* _Activity_: Within the records that follow, determine how many lines include the word "QVQLVESGGGSVQAGGSLRLSCAASGYTDSIRFMAWFRQAPGKGDERVAVIDVSTGSTNYADSVKGRFTISQDNAKNTVYLQMNSLKPEDTALYYCASFESGYYGVFGVNWGQGTQVTVSS". State the number and nothing further.

[Stored data]
'''
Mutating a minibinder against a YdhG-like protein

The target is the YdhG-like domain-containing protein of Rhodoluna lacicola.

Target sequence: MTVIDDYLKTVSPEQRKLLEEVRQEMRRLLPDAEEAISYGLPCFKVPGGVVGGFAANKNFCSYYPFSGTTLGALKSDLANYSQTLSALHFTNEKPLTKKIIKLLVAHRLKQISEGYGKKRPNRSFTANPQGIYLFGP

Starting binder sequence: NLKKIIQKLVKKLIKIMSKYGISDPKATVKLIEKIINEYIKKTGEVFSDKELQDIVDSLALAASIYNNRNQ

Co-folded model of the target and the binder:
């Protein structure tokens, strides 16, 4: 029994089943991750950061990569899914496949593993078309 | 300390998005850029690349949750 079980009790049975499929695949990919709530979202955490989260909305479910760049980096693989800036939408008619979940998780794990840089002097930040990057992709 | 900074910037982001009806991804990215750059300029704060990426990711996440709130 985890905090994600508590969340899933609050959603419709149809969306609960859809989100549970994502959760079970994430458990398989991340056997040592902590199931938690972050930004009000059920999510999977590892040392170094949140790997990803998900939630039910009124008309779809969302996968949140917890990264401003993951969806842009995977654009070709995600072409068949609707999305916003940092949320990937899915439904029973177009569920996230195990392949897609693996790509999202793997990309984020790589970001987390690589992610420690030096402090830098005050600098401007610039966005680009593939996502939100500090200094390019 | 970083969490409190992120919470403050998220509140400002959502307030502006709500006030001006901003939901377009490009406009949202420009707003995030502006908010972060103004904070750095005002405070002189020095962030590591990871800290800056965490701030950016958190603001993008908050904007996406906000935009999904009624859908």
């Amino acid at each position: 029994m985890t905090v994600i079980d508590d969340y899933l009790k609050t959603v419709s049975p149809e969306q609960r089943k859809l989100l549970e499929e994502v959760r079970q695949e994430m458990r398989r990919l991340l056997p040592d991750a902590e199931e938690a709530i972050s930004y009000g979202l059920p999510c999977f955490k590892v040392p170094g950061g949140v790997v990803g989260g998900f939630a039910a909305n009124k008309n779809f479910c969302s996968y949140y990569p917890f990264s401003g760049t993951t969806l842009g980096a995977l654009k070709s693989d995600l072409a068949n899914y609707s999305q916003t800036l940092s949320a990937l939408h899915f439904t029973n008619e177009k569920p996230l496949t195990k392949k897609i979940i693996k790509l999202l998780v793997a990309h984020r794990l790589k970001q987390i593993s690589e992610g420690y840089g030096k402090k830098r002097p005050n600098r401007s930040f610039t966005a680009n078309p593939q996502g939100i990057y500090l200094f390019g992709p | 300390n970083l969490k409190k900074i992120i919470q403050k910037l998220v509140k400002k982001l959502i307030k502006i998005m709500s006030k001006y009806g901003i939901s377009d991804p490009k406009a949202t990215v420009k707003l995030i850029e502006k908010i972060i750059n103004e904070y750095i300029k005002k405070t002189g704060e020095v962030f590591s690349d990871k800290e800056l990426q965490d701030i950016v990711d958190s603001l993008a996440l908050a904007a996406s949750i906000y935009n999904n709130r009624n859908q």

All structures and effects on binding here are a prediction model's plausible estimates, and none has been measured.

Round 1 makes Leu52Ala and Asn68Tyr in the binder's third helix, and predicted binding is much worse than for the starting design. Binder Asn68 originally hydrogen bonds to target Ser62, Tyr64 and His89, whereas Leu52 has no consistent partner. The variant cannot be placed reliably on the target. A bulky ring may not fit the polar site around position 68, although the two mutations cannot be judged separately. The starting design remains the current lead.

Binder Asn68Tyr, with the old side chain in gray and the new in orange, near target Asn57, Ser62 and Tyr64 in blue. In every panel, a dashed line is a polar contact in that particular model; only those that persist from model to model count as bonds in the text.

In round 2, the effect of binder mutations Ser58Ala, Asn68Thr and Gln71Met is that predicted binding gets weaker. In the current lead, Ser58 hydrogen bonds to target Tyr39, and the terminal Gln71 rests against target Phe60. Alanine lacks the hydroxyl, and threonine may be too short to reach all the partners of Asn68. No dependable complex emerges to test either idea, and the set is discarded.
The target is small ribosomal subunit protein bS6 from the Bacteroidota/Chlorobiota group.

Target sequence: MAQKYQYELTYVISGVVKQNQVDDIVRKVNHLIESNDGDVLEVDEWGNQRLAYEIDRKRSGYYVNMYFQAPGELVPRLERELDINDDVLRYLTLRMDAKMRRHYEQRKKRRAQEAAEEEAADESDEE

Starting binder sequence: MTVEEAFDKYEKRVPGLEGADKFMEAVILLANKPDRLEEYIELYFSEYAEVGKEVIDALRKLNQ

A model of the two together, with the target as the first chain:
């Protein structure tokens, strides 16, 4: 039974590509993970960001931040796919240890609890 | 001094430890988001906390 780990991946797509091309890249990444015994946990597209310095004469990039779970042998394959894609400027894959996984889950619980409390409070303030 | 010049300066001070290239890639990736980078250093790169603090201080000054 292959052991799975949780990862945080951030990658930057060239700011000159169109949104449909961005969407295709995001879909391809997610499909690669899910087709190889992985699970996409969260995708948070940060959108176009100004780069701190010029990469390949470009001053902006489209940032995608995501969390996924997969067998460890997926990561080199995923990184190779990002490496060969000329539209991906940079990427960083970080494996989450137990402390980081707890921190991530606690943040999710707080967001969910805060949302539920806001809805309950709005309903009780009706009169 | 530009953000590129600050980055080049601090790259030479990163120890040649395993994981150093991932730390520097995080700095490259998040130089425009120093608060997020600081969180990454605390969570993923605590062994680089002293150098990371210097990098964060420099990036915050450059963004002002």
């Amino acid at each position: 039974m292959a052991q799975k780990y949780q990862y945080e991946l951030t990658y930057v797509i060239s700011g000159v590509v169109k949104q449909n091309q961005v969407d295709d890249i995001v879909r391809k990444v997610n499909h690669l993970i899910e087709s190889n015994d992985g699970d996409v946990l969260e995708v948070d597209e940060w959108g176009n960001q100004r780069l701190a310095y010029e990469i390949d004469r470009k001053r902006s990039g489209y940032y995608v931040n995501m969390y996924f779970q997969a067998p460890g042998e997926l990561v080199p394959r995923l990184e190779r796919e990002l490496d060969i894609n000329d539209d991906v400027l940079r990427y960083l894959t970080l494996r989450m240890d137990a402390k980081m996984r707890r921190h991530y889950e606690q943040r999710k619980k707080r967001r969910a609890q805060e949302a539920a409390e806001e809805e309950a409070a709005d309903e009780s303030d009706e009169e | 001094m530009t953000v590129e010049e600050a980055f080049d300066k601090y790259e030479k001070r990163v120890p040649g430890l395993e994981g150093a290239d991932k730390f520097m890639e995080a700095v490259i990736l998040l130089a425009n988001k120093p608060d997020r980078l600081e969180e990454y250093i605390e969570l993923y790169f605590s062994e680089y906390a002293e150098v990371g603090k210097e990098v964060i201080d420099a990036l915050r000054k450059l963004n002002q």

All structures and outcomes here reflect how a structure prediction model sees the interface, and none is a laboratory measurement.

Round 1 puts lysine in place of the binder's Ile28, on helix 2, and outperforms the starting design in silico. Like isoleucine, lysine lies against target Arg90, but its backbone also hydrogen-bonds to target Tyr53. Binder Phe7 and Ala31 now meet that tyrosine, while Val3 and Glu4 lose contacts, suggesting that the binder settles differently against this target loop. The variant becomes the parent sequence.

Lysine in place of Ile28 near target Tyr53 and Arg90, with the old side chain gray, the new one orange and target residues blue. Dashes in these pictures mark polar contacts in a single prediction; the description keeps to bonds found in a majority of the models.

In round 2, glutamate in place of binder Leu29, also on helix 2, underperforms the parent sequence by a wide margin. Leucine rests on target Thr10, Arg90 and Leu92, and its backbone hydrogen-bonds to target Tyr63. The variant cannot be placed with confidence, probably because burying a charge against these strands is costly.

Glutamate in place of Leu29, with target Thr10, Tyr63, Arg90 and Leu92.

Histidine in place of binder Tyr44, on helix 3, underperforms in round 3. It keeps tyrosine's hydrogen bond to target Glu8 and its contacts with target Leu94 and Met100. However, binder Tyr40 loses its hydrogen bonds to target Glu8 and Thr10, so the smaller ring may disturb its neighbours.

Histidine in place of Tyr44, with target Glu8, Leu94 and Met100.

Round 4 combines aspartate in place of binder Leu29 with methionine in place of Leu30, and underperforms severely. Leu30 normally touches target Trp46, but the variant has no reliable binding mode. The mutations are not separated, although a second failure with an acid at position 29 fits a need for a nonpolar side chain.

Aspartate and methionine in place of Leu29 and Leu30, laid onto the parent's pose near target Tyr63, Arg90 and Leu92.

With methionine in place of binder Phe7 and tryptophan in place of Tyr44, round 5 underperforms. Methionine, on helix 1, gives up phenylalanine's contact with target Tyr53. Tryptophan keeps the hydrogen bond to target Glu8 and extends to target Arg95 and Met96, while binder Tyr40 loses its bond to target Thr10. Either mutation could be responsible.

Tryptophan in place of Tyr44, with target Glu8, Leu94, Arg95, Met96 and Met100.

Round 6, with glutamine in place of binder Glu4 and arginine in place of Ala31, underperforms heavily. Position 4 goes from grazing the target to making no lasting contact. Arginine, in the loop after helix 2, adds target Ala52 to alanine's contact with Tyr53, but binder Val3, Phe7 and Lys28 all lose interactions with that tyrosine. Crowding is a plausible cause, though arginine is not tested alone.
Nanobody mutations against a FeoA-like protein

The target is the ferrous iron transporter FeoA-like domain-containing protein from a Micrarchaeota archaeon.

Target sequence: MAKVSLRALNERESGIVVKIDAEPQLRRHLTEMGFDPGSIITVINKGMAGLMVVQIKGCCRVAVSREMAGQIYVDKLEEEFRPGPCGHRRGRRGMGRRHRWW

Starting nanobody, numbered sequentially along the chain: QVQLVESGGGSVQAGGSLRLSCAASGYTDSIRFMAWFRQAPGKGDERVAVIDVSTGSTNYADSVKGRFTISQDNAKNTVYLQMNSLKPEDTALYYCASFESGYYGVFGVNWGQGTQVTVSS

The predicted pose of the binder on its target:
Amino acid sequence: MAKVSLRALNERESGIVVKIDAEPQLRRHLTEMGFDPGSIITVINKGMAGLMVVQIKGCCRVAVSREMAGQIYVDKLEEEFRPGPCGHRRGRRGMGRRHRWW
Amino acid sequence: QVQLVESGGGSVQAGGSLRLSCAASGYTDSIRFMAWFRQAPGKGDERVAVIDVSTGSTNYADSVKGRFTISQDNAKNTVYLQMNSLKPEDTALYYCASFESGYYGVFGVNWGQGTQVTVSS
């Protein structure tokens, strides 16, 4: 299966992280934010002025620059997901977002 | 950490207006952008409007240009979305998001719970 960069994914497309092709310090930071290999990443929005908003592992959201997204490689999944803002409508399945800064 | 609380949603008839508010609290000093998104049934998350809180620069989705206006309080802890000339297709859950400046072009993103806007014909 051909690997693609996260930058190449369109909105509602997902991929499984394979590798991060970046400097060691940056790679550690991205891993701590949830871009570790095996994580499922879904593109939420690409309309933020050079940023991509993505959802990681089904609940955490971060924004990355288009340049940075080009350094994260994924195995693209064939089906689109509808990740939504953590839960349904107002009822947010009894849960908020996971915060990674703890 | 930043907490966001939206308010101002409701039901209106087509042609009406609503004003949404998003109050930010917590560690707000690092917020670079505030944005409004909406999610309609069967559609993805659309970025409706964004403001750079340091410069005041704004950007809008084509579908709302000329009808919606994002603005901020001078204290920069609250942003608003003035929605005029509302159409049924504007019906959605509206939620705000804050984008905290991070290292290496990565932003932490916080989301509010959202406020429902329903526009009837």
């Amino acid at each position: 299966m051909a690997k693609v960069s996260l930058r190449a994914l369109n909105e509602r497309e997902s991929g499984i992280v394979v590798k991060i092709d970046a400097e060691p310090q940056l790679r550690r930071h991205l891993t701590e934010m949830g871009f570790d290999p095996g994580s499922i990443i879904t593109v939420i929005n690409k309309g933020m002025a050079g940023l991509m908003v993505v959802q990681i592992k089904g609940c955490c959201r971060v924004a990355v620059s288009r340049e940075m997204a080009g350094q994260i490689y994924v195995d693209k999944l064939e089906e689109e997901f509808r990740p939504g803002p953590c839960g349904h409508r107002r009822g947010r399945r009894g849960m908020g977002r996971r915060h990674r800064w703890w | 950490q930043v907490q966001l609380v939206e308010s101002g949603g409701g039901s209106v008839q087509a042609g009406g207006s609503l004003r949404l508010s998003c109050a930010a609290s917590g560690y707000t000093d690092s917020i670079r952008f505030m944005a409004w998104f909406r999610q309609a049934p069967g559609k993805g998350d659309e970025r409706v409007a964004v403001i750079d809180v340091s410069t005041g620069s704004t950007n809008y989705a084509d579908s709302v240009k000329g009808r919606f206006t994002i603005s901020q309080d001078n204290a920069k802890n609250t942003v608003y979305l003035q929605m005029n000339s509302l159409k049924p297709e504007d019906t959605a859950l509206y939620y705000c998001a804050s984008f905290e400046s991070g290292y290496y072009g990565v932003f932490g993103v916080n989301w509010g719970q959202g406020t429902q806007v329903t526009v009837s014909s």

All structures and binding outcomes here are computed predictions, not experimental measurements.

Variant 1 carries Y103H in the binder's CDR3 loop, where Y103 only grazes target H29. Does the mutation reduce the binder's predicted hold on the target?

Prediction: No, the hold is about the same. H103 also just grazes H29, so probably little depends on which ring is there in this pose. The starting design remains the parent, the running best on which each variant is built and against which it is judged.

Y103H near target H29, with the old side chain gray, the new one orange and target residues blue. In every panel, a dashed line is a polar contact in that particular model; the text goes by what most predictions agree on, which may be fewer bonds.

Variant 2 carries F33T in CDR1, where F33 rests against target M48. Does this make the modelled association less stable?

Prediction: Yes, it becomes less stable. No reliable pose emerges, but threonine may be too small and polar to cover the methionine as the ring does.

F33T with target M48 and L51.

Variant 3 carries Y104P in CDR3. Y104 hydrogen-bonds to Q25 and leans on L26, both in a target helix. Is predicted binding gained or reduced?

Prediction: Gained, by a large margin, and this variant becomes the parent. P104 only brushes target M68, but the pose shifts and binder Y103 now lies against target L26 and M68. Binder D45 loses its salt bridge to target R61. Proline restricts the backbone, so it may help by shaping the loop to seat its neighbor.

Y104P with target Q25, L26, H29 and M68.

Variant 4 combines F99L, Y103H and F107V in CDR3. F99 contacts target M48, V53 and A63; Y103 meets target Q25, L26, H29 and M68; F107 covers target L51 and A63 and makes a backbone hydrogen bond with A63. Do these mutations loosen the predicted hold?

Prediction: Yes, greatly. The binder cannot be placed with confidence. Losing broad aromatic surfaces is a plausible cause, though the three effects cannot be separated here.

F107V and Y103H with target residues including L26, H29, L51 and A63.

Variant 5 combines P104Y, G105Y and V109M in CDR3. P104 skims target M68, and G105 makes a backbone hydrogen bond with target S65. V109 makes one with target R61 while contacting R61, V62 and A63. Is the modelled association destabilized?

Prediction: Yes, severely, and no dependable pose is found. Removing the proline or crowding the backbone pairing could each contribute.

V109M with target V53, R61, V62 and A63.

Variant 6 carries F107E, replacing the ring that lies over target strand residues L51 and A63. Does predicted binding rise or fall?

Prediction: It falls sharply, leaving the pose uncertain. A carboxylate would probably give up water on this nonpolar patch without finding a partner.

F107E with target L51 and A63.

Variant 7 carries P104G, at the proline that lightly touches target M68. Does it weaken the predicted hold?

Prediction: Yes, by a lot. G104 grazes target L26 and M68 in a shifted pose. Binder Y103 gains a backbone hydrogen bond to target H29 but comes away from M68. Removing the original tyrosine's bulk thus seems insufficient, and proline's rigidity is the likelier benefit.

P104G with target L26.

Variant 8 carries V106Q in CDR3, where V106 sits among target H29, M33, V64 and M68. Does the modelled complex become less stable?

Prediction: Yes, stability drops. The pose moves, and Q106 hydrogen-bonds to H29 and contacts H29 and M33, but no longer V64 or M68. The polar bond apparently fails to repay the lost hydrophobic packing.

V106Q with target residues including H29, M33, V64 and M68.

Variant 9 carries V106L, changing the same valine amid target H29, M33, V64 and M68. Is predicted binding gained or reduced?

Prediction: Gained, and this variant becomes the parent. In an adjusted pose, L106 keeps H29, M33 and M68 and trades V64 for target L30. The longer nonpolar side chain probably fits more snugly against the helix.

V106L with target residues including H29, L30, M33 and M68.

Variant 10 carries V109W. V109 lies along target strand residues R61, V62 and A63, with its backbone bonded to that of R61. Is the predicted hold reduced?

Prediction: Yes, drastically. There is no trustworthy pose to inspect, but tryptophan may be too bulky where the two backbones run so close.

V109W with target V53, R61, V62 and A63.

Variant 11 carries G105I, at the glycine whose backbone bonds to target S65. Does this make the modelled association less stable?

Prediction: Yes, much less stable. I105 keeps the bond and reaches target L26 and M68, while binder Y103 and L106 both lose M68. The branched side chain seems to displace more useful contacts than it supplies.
'''
* _Expected output_: 2